Gwyn, who could spend all day on a horse without a twinge, set off to do a tour of all the other alehouses in the hope of hearing something useful. In the fourth, by which time he had drunk the better part of a gallon of common ale, he fell into conversation with two tinners, who had brought a train of pack ponies down that day from the high moor, laden with crudely smelted tin ready for the next assay. Their talk followed the usual pattern – complaints about the stinginess of their employers, the outrageous taxes on the tin and the corruption of the Warden of the Stannaries, who was none other than Sheriff Richard de Revelle. As the ale flowed and tongues became loosened, Gwyn turned the talk to extortion in the forest and had a useful response from the grousing tinners.
‘Thank God we’re exempt from the antics of these bloody foresters!’ said one. ‘The stannary laws and our parliament on the moor make sure that they don’t interfere with us. But I pity the folk who live off the land down here, they’re getting a harder time than ever.’
Gwyn encouraged them to keep talking by waving down a potboy and getting in more quarts. ‘What’s going on in the forest, then?
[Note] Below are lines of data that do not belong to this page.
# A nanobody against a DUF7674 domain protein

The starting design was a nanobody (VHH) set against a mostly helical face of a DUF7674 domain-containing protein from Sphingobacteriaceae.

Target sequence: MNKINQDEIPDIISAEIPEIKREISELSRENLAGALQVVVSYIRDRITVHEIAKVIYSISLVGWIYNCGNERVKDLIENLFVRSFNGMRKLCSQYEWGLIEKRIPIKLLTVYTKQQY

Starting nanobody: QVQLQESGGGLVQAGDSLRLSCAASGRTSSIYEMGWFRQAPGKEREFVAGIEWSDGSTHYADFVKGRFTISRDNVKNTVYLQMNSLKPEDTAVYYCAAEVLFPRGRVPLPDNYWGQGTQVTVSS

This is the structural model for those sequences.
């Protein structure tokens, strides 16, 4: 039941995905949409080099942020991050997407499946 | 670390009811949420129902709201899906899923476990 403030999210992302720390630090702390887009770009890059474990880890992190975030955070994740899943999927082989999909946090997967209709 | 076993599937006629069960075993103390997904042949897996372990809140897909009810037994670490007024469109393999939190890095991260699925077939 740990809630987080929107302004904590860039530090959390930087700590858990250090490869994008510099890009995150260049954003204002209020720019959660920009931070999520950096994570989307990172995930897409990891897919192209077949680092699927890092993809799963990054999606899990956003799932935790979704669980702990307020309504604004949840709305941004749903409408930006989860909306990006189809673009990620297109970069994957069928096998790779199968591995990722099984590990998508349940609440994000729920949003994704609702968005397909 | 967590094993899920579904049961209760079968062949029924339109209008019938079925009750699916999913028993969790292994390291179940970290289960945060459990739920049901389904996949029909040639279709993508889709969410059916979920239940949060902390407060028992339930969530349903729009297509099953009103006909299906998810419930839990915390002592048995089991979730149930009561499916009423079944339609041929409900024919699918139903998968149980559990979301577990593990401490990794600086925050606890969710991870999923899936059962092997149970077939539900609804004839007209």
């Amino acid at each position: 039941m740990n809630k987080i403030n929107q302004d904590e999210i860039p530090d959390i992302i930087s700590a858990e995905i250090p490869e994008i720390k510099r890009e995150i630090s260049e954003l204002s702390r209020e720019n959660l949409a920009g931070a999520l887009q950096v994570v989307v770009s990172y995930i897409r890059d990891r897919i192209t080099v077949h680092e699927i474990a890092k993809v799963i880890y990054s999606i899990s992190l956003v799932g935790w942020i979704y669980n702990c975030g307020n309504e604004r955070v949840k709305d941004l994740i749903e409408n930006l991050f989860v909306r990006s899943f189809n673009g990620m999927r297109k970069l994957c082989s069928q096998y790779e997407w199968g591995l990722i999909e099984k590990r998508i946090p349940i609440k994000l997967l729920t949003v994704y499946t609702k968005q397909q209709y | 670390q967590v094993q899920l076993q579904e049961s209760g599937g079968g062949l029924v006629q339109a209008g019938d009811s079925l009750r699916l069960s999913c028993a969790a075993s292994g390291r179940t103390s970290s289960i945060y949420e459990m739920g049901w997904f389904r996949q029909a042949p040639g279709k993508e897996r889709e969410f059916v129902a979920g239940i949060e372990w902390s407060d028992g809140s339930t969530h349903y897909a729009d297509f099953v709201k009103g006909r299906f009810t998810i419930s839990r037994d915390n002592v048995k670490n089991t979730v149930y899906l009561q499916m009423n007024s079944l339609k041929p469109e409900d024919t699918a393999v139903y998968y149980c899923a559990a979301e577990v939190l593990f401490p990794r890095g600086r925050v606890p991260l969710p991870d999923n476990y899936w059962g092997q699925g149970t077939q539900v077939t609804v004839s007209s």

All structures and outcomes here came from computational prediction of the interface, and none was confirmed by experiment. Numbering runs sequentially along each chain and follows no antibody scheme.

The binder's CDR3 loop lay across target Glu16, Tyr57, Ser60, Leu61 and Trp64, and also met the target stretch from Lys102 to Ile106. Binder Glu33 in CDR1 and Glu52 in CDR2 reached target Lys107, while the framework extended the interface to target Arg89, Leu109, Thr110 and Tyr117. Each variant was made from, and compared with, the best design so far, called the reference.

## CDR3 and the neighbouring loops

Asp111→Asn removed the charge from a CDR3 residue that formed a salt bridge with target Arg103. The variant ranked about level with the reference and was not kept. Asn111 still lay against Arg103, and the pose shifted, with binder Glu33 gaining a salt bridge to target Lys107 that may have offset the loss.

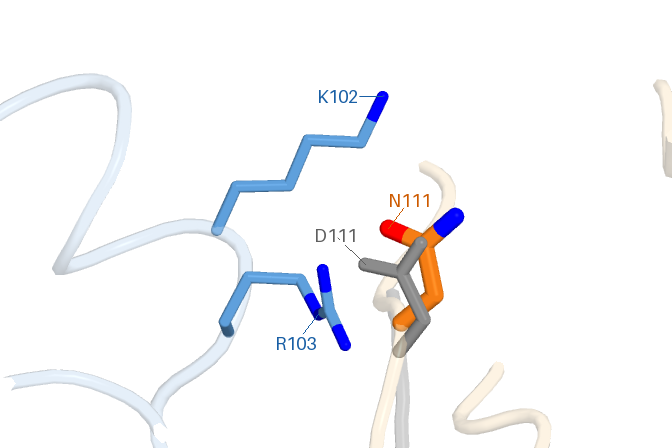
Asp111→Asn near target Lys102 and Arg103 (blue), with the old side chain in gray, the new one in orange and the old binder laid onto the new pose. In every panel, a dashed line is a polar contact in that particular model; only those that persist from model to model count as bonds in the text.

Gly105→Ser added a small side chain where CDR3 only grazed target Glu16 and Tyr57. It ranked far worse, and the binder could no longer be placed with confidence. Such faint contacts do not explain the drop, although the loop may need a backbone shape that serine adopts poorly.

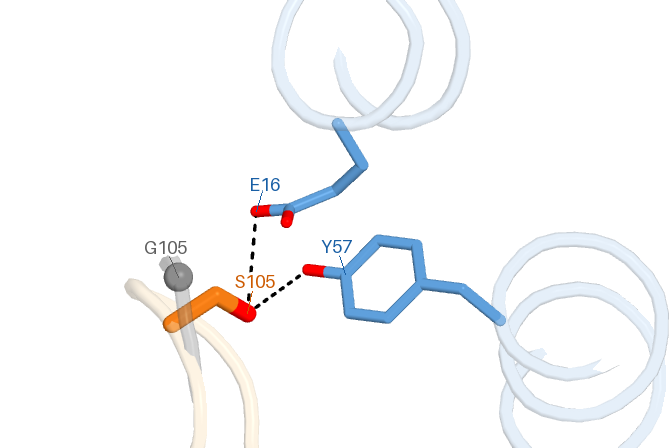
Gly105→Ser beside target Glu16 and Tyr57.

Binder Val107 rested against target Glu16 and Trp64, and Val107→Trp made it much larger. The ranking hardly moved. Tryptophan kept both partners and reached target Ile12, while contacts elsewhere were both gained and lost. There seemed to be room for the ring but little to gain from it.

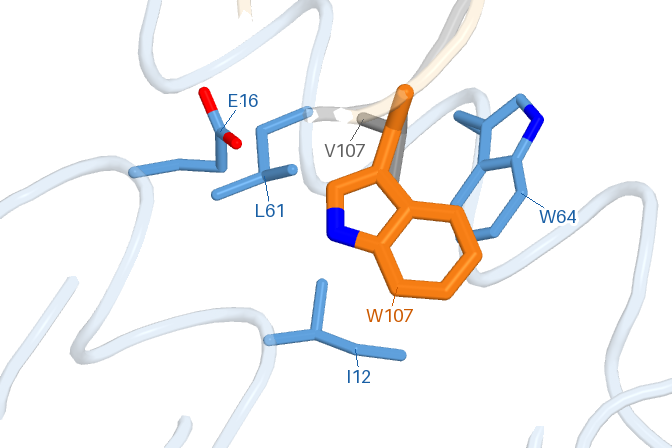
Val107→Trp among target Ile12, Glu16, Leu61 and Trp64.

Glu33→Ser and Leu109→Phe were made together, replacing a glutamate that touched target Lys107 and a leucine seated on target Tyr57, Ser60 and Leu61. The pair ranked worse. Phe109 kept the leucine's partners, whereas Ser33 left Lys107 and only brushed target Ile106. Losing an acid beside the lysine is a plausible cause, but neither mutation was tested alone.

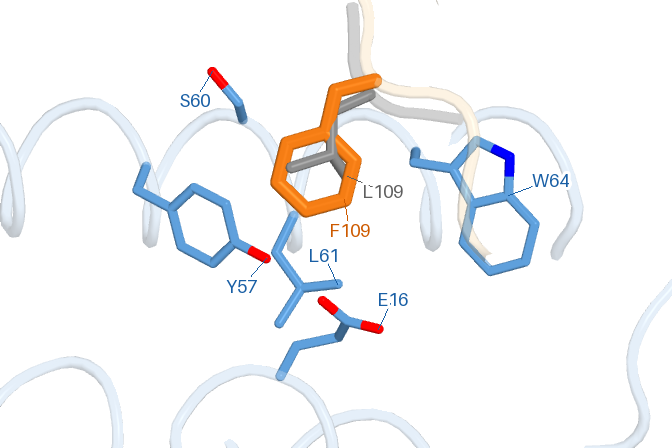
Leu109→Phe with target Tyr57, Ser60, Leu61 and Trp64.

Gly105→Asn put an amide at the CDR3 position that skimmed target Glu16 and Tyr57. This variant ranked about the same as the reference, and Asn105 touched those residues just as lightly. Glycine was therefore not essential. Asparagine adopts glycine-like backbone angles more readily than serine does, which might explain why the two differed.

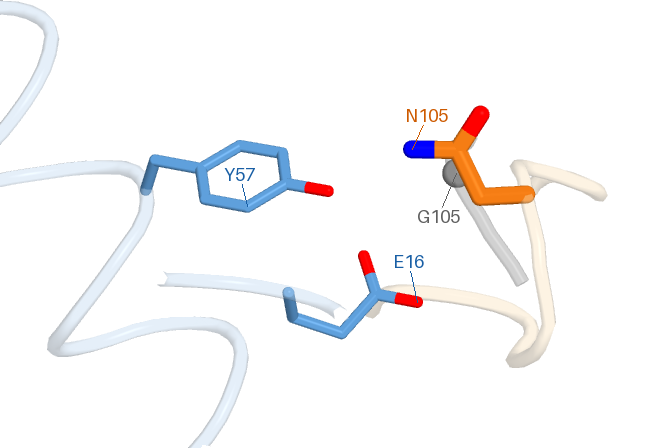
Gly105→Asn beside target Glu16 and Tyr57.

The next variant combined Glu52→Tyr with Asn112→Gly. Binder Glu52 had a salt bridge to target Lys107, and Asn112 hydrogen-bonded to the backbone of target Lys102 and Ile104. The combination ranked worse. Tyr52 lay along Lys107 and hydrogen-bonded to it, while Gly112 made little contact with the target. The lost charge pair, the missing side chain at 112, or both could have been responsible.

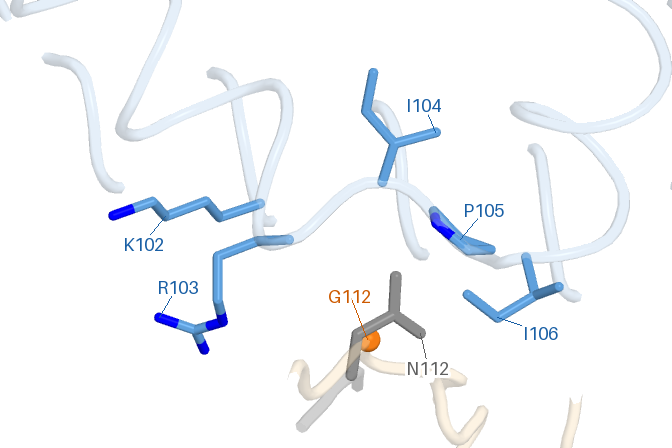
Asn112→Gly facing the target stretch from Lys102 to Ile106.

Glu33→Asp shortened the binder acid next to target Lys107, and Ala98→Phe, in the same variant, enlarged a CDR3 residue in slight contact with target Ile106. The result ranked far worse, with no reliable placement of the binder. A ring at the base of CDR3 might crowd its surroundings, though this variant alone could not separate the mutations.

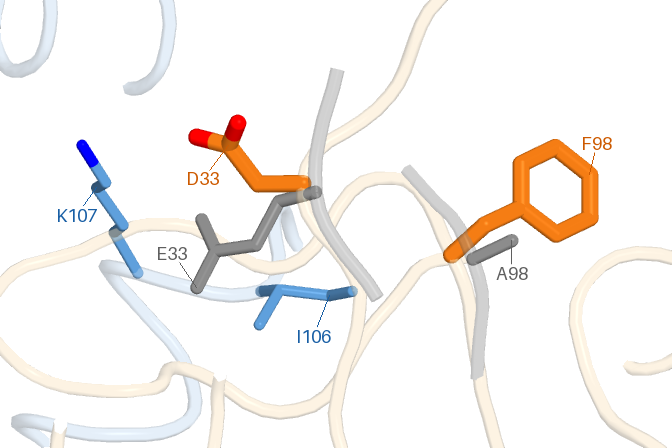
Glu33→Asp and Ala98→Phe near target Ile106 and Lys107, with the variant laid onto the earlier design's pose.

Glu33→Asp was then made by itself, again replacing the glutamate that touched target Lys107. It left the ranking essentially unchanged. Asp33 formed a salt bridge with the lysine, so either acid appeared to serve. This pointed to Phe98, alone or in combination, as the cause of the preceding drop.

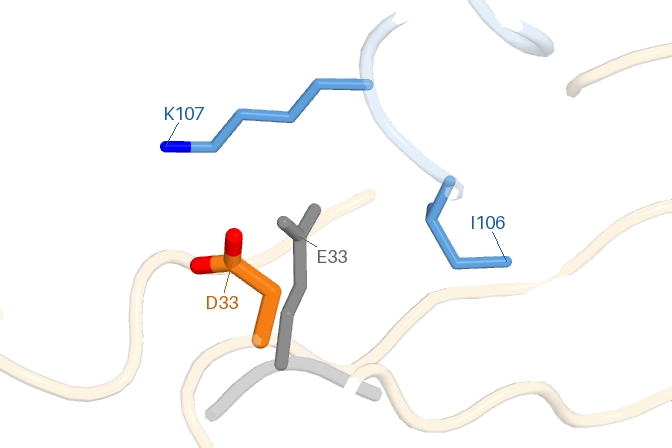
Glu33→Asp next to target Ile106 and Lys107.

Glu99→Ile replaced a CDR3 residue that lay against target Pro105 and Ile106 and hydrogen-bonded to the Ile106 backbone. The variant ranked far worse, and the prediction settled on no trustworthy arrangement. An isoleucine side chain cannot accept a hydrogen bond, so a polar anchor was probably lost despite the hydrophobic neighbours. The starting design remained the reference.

I’m from Exeter, we don’t hear much about it there,’ he added ingenuously.
‘More oppression from the foresters. They’ve become worse lately,’ growled the other man, a huge bear of a fellow with a black beard. ‘Forcing alehouses to take their brew, setting up forges and tanneries – taking the very bread from people’s mouths.’
‘Can’t they do something about it?’ asked Gwyn, his blue eyes radiating innocent curiosity.
‘What can they do?’ retorted Blackbeard belligerently. ‘The manor-lords are either powerless to act against royal custom or their palms are being crossed with silver to persuade them to mind their own business.’